Top of Data in this exercise
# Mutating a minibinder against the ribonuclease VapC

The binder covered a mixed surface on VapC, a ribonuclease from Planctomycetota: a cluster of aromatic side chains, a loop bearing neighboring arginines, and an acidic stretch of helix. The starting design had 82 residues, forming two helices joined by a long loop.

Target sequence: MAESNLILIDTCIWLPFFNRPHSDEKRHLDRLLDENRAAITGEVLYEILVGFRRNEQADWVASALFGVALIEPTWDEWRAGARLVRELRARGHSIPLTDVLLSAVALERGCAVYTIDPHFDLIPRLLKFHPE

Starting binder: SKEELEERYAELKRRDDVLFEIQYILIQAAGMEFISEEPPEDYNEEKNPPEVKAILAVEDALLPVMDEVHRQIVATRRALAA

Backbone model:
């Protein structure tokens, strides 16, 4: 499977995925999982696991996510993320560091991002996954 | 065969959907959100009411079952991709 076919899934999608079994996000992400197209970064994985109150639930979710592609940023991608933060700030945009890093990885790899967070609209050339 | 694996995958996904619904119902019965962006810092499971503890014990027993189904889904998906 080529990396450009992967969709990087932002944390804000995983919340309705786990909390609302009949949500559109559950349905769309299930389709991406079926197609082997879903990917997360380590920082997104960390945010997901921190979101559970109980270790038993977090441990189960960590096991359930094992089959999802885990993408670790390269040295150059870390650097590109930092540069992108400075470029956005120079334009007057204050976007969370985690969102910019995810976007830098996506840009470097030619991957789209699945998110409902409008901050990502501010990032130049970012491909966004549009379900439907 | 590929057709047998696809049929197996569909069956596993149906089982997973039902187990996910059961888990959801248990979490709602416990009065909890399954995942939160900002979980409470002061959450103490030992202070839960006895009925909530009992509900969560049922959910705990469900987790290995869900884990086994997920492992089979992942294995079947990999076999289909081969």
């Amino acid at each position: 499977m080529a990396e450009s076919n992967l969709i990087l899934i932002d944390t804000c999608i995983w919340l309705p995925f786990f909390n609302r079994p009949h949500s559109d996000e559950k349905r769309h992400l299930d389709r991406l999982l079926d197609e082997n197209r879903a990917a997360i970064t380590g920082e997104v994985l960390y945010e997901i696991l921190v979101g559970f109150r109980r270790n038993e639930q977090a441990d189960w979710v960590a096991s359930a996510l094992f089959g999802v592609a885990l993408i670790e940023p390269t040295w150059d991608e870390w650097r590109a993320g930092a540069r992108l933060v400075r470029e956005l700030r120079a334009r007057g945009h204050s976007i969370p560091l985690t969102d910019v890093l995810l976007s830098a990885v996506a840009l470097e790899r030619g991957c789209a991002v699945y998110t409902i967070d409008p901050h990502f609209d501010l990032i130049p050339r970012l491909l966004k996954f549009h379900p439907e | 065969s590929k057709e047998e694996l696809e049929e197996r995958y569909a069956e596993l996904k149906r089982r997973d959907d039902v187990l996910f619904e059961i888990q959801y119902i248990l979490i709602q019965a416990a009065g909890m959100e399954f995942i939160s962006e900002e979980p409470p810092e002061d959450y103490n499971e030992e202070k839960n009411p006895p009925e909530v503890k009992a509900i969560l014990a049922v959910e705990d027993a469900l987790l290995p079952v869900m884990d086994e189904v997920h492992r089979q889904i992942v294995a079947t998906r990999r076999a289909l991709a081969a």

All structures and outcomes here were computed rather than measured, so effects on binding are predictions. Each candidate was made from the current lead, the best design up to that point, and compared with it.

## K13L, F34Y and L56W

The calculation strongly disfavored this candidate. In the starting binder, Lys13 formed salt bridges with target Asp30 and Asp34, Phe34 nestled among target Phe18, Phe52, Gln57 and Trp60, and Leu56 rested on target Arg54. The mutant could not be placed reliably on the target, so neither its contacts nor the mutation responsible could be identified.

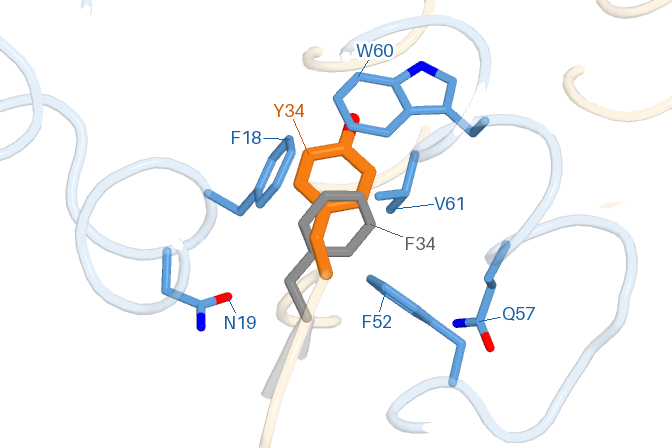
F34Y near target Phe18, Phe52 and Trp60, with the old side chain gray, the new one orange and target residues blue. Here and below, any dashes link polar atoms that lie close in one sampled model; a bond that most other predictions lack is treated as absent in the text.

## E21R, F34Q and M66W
Bottom of Data in this exercise
## [Assignment]
Show every line of the records above that contains the word "side".

## [Solution to the exercise]
The binder covered a mixed surface on VapC, a ribonuclease from Planctomycetota: a cluster of aromatic side chains, a loop bearing neighboring arginines, and an acidic stretch of helix. The starting design had 82 residues, forming two helices joined by a long loop.
F34Y near target Phe18, Phe52 and Trp60, with the old side chain gray, the new one orange and target residues blue. Here and below, any dashes link polar atoms that lie close in one sampled model; a bond that most other predictions lack is treated as absent in the text.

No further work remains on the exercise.